* [What you have to do]:
Go through the records that follow and tally the lines with "nonpolar" in them; answer with the number alone.

######

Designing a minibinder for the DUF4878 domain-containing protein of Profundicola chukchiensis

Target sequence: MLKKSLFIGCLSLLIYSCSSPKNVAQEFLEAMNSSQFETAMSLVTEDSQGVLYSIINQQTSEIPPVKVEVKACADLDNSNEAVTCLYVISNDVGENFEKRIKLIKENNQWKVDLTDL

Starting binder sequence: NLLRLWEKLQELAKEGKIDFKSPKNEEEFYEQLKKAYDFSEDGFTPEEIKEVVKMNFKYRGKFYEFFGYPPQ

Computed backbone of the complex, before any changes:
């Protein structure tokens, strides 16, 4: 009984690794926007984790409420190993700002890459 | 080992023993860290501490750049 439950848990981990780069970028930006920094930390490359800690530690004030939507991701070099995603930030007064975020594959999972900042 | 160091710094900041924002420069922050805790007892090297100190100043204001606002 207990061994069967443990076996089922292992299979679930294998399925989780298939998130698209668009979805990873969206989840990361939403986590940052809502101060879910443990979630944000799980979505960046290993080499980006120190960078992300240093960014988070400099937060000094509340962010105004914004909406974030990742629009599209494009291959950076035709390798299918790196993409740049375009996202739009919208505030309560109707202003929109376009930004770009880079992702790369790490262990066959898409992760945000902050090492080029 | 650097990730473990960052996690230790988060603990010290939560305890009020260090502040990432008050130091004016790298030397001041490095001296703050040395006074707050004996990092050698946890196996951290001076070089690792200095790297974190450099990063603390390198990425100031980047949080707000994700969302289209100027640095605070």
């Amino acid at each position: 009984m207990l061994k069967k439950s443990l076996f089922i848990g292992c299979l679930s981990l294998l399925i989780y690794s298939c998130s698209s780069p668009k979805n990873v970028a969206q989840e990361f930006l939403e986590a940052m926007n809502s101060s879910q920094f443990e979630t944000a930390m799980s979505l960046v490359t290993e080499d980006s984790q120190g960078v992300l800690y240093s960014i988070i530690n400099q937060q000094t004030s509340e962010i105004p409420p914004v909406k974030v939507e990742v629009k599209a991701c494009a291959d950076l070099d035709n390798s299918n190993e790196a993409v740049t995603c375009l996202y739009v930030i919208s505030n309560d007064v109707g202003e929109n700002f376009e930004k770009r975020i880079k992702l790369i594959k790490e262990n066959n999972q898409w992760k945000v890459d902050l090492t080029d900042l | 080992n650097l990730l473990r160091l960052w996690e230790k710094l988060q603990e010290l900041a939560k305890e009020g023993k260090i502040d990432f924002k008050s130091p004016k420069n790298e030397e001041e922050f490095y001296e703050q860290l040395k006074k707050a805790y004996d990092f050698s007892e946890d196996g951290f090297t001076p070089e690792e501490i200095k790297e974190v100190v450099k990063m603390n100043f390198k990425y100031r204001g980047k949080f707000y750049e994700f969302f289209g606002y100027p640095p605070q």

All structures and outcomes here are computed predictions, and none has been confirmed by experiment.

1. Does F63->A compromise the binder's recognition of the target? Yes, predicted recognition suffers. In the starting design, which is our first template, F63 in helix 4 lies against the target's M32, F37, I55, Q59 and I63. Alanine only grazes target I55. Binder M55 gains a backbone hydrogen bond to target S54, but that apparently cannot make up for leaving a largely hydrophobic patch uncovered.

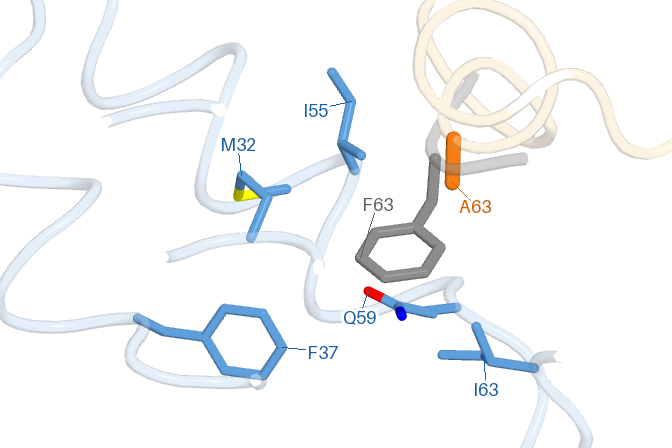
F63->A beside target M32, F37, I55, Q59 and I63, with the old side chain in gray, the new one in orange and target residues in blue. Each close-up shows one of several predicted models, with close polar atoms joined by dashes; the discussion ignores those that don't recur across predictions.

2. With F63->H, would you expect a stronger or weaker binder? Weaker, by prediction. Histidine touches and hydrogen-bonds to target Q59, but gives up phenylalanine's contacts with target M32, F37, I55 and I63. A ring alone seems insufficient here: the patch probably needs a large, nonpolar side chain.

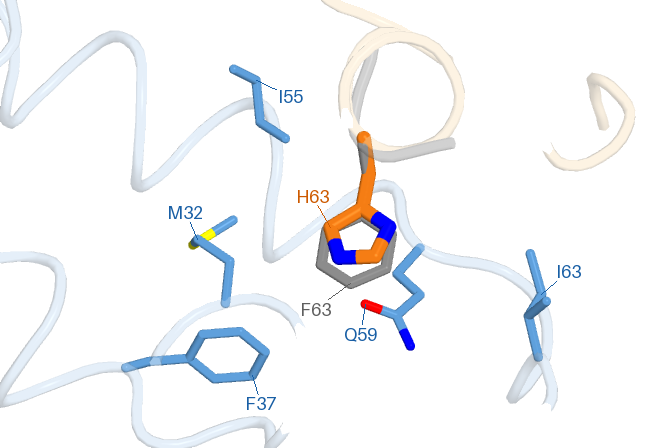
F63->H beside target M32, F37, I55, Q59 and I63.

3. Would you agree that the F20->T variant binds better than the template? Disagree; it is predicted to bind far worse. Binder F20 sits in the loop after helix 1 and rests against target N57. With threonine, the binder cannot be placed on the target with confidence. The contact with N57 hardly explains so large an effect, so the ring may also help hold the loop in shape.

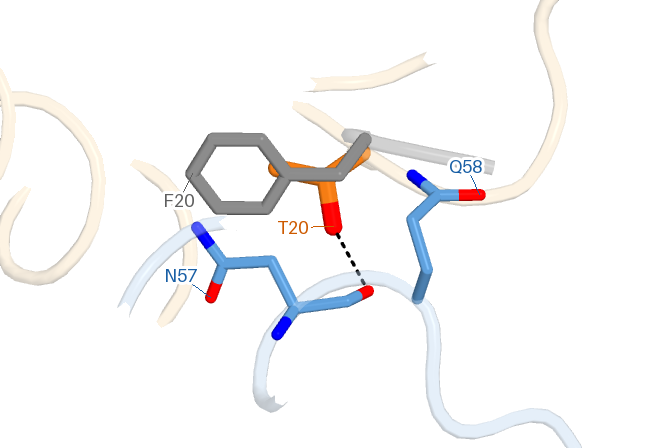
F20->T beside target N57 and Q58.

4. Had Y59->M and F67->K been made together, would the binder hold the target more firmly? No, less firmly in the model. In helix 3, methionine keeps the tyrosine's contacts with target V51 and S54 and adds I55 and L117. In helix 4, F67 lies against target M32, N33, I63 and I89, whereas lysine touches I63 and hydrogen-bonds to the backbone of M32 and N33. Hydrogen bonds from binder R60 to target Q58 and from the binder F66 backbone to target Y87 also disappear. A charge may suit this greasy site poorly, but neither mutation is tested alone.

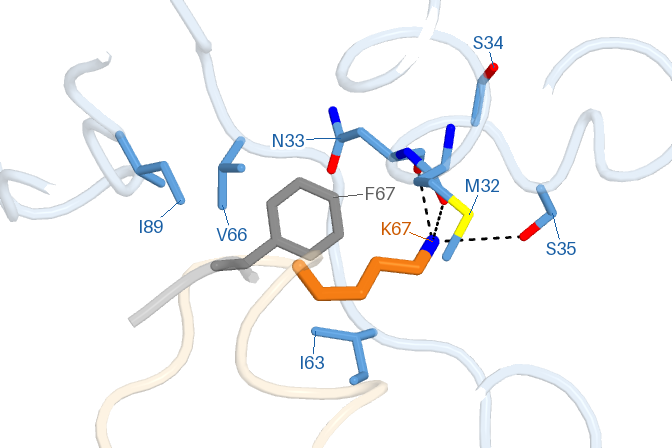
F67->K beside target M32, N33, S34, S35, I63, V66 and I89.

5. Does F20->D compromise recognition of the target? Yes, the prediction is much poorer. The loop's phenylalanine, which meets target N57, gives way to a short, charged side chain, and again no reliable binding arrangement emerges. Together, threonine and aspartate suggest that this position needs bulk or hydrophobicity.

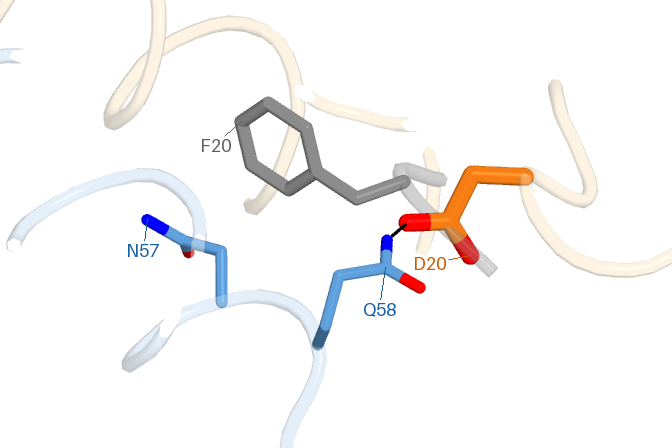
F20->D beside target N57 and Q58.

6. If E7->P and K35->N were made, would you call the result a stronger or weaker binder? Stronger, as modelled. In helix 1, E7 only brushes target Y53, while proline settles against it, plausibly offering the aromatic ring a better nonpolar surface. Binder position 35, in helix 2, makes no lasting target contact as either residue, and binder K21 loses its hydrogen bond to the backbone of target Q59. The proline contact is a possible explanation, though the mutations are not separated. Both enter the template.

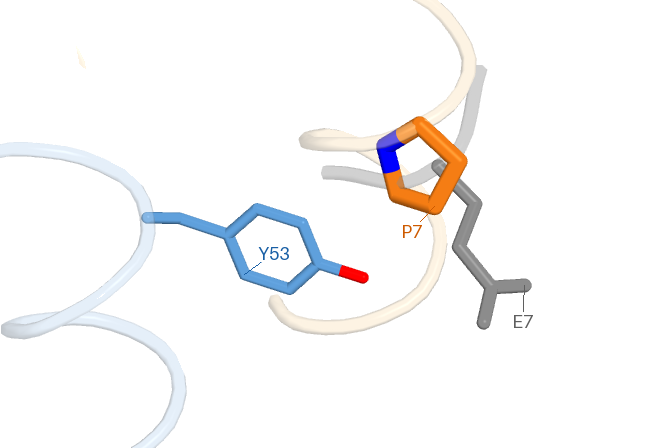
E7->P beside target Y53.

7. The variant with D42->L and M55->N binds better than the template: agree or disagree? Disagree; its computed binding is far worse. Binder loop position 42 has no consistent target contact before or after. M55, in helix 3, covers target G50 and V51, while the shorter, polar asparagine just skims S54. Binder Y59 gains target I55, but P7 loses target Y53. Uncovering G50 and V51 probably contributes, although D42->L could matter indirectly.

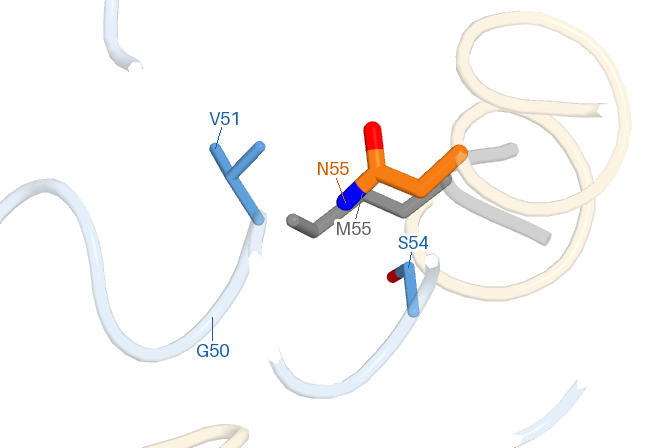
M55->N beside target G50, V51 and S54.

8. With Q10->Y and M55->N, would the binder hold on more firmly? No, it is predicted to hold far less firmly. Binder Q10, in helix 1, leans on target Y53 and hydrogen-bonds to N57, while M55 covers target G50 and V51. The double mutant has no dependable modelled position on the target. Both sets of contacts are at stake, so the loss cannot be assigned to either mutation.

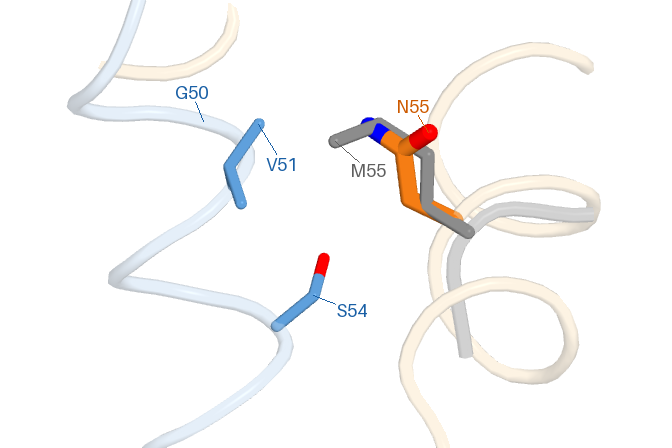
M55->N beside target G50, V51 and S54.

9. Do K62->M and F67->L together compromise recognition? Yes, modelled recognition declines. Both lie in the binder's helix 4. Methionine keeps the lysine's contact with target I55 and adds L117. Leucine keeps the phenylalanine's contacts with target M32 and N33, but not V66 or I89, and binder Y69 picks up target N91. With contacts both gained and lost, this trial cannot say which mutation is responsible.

######

* [Worked solution]:
2